[Dataset — start]
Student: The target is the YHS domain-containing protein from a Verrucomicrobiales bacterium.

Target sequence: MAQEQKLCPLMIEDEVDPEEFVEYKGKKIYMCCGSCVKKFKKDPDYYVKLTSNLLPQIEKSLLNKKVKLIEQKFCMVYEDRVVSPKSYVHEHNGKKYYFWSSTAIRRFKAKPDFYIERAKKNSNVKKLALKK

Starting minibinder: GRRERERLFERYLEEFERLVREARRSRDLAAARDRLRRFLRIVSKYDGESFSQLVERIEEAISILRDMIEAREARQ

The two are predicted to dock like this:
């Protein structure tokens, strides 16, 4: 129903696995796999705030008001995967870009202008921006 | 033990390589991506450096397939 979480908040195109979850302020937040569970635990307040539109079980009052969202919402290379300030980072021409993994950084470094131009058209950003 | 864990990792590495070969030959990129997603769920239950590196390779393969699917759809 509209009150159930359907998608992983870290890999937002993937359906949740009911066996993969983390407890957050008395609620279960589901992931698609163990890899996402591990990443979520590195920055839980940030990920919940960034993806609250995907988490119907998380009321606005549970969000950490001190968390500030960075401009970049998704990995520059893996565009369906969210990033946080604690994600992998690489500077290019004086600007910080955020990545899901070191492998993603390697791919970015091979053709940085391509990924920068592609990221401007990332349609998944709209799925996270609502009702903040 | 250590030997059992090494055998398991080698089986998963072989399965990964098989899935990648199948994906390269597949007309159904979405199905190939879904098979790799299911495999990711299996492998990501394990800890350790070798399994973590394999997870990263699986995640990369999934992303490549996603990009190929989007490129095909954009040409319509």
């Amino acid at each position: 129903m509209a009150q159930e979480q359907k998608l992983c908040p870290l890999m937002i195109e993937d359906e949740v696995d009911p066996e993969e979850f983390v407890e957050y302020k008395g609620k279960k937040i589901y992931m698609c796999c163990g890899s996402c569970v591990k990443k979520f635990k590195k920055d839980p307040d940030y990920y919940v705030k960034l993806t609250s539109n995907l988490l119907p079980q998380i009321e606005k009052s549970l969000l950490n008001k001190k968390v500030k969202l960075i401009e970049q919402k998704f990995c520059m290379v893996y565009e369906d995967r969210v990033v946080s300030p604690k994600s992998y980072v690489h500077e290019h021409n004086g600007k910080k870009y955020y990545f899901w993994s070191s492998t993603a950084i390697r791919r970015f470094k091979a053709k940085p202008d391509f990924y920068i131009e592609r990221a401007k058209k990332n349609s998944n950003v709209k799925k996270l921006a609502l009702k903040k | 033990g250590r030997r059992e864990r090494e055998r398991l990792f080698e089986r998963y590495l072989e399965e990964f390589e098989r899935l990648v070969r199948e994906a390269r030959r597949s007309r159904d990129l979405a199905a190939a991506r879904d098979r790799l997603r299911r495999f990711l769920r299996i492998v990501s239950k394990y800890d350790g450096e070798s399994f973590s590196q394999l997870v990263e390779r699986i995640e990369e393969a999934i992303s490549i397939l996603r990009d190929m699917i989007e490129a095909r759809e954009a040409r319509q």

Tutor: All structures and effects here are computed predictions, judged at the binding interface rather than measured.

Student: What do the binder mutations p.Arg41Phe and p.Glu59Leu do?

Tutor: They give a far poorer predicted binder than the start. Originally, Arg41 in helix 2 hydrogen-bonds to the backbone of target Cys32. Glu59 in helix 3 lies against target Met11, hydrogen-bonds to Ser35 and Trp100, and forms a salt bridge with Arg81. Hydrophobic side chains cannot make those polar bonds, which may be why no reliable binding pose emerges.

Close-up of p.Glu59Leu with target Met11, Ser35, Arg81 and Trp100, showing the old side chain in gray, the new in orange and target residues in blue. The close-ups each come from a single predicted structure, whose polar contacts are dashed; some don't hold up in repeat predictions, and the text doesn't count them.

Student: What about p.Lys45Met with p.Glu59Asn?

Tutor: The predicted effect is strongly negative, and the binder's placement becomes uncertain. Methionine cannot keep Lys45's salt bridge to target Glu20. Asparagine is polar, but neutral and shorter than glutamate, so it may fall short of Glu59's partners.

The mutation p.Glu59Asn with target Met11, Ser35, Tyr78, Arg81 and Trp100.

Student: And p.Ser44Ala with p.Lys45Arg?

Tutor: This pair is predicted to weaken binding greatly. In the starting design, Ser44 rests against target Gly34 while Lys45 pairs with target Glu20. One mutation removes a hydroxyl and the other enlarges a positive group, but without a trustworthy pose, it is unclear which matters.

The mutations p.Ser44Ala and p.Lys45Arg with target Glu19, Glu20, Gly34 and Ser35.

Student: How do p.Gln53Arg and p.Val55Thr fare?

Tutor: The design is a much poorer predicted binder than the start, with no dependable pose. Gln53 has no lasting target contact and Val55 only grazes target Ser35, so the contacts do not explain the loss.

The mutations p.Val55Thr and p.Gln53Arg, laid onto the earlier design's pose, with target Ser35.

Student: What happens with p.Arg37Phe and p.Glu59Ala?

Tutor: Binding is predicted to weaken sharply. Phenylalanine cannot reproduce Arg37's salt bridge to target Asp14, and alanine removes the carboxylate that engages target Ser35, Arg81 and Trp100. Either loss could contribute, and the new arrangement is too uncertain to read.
[Dataset — finish]
> _Required work_
Search the records for the word "What", then list every line that has it.

> _Solution to this task_
Student: What do the binder mutations p.Arg41Phe and p.Glu59Leu do?
Student: What about p.Lys45Met with p.Glu59Asn?
Student: What happens with p.Arg37Phe and p.Glu59Ala?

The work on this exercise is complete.